Malgré la disparition presque totale des traits de son visage, la divinité est reconnaissable à la présence de son principal attribut, le foudre, qu’il tient dans la main gauche. Le foudre évoque le tonnerre et renvoie au caractère lumineux (l’éclair) de la divinité. Dans sa main droite, il tenait un autre objet aujourd’hui disparu, que l’on peut supposer être un sceptre en métal, autre attribut majeur de Jupiter. Symbole d’autorité, le sceptre représente la majesté, Jupiter étant le roi des dieux.
Au roi des dieux
Le territoire de la cité antique de Nîmes (Colonia Augusta Nemausus), sur lequel se situe Lattes (Lattara), a livré pour toute l’Antiquité une quarantaine de témoignages du culte de Jupiter, qui en font la divinité la plus représentée du panthéon gallo-romain.

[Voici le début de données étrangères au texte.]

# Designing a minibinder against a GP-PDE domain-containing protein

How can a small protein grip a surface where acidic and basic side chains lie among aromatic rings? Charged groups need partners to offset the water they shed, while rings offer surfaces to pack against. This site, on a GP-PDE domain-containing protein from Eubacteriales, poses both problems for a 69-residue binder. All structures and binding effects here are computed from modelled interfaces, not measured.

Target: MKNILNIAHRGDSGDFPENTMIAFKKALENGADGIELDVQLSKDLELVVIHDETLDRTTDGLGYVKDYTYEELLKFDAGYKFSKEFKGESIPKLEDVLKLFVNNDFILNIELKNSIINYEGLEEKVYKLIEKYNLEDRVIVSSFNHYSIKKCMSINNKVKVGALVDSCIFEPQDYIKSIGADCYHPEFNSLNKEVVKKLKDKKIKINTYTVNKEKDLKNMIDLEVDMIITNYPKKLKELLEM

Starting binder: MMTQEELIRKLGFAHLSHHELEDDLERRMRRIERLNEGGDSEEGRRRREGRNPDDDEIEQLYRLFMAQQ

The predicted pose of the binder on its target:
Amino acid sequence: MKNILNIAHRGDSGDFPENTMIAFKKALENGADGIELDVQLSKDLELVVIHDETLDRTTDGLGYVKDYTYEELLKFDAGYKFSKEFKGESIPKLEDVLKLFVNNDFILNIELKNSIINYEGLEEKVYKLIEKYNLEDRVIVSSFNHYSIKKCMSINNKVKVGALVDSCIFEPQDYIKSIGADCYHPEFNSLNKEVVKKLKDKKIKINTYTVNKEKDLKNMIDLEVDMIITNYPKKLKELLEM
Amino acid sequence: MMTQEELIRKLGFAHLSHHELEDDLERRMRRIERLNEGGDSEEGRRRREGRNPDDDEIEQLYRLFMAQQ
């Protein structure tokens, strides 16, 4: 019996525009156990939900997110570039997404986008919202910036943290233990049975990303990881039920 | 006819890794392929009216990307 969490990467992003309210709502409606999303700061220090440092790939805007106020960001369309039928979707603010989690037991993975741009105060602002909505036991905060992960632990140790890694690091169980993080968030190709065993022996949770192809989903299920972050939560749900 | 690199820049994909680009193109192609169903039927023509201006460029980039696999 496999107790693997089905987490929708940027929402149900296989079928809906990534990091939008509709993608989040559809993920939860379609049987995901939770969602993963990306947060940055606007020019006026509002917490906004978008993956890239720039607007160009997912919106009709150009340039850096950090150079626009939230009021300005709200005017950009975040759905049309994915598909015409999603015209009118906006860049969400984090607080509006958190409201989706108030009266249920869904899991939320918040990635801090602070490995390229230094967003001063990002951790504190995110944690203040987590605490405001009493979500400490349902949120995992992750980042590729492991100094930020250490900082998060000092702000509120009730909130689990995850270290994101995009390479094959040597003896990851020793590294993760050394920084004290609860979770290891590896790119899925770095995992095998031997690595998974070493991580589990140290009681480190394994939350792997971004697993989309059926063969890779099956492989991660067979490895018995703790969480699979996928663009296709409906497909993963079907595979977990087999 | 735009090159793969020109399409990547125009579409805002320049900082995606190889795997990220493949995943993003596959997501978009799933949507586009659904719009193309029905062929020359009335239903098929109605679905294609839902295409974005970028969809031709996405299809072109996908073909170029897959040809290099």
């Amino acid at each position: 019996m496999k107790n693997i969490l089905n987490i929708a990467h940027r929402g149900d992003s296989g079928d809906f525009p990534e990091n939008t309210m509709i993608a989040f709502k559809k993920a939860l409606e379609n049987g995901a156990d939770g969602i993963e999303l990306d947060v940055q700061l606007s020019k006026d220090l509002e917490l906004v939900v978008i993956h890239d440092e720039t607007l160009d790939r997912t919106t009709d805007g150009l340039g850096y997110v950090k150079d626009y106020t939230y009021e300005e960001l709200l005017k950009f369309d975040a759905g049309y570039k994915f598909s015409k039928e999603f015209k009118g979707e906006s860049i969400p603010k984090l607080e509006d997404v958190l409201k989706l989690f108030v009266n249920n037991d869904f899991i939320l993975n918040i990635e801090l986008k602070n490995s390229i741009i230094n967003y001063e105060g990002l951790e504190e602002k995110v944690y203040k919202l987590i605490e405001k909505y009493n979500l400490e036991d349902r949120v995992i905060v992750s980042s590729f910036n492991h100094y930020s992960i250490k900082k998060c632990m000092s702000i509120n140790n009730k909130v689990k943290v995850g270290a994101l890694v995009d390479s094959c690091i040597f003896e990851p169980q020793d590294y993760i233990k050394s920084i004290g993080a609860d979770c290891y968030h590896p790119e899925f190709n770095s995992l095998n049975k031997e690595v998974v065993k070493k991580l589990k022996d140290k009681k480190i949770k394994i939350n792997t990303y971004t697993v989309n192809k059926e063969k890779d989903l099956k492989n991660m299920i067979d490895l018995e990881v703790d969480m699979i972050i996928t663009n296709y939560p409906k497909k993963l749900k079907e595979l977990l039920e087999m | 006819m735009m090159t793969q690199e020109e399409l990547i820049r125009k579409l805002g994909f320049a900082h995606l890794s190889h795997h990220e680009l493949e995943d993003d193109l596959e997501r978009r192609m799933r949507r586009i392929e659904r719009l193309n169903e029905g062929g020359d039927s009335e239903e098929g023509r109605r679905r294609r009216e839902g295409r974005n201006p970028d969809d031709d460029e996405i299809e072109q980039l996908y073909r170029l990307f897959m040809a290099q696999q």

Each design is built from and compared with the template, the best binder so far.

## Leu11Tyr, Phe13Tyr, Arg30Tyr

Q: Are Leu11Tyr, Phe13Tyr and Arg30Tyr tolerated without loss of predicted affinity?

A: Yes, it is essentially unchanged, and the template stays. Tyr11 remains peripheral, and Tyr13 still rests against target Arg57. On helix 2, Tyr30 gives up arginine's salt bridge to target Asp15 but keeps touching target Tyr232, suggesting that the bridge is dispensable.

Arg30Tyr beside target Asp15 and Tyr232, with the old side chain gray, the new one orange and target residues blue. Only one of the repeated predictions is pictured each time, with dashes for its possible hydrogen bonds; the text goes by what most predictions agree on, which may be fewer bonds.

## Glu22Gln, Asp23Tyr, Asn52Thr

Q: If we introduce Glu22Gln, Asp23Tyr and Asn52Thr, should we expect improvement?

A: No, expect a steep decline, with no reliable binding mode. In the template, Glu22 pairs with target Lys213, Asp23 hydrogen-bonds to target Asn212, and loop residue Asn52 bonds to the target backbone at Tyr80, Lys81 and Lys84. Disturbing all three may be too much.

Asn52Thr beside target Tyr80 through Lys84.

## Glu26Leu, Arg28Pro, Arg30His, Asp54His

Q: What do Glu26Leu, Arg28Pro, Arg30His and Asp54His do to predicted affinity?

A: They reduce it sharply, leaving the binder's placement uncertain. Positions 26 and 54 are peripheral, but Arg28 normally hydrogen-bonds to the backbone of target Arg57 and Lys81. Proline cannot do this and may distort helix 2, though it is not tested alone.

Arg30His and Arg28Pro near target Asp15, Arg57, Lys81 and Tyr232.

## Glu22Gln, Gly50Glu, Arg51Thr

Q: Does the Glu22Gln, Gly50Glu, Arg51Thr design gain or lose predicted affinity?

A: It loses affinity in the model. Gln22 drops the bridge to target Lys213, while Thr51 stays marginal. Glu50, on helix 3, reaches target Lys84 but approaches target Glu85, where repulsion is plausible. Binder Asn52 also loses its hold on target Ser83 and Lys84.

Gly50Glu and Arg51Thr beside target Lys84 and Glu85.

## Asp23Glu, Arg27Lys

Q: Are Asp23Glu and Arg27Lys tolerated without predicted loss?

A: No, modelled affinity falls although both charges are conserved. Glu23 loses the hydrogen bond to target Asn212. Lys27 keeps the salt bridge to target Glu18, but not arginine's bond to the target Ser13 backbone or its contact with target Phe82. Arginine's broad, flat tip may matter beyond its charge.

La plupart de ces témoignages sont des autels figurant le dieu ou seulement ses attributs. Sur d’autres, une inscription en latin cite le nom de la divinité et l’accompagne parfois d’autres informations, comme un adjectif qui le qualifie (« à Jupiter très bon, très grand »…). Le nom de la personne qui offre l’autel au dieu (le dédicant) est souvent mentionné, ainsi qu’une formule que l’on peut traduire par « en remerciement de l’accomplissement de son vœu ».
Le culte de Jupiter, roi des dieux et symbole de la puissance de Rome, s’est imposé en Gaule du sud avec la conquête romaine. Dieu romain par excellence, Jupiter est la figure majeure de la Triade Capitoline, qu’il forme avec les déesses Junon et Minerve, dont le culte était rendu à Rome et dans toutes les Provinces.
Sa présence sur cet autel n’est donc pas surprenante. En revanche, sa découverte sur le site de Castelle GR, dont l’état de conservation est relativement médiocre, est plus remarquable. Elle illustre la nature complexe de cet établissement vinicole antique du terroir lattois, occupé sur le long terme et qui associe en son sein divers aspects de la vie quotidienne : les travaux agricoles mais aussi les pratiques religieuses, notamment le culte à Jupiter.